Task directions:
Compute how many lines in the entries below contain "mutation", and output nothing but the number.

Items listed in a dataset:
━━━━━━━━
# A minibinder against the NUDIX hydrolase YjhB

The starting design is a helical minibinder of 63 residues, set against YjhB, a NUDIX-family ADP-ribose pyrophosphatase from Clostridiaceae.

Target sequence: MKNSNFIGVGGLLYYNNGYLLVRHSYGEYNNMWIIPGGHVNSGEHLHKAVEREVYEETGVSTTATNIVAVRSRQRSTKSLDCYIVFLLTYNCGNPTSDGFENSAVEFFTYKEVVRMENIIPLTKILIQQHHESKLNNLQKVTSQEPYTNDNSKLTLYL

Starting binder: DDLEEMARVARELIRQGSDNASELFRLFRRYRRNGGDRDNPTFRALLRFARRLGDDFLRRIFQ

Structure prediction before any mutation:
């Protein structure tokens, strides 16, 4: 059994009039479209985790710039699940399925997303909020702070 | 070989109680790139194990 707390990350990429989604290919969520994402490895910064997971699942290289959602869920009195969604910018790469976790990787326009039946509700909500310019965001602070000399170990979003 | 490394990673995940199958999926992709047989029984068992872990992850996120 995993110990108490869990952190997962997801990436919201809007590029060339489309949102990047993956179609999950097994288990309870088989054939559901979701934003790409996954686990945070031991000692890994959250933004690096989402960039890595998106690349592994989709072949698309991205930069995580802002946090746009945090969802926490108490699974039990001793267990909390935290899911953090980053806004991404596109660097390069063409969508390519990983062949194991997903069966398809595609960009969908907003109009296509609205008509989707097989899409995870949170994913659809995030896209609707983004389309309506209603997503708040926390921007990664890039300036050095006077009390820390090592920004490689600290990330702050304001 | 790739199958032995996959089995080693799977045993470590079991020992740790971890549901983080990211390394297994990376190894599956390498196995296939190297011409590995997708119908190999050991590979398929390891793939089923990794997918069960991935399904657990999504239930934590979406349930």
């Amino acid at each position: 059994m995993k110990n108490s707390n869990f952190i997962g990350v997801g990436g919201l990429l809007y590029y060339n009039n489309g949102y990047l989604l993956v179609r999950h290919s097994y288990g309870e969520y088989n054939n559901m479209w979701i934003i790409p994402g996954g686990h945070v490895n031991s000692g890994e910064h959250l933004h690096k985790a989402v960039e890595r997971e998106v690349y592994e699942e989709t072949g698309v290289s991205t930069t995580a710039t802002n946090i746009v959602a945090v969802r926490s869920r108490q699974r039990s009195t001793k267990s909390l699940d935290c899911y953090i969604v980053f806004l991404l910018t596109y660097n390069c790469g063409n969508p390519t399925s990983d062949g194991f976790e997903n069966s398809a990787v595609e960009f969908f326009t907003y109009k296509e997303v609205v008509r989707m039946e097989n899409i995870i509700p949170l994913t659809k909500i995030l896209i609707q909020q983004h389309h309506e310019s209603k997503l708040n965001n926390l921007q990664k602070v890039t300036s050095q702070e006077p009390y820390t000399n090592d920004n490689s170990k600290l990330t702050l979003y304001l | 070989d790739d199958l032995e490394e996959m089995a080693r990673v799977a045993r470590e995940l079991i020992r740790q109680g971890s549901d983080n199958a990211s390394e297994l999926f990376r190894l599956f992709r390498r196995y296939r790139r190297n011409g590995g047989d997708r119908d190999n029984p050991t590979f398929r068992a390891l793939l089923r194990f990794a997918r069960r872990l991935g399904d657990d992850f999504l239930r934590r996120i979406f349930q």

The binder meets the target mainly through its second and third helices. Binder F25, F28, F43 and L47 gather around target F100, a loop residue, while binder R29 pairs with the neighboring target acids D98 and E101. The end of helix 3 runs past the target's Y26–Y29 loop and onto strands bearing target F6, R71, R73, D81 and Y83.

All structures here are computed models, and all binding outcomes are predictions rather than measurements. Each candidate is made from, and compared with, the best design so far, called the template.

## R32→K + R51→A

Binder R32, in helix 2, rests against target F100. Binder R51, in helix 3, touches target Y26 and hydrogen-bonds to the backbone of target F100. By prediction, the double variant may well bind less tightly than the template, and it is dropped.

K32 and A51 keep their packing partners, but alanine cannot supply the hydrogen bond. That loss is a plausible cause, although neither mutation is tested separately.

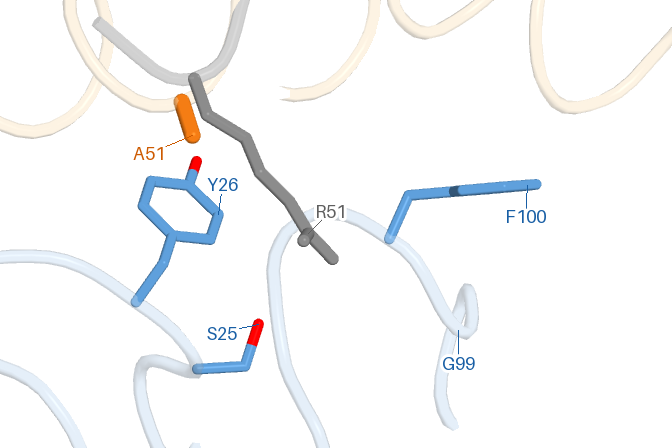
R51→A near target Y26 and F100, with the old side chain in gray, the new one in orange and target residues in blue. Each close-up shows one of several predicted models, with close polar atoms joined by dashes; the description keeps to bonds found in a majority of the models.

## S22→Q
━━━━━━━━
Answer area:
2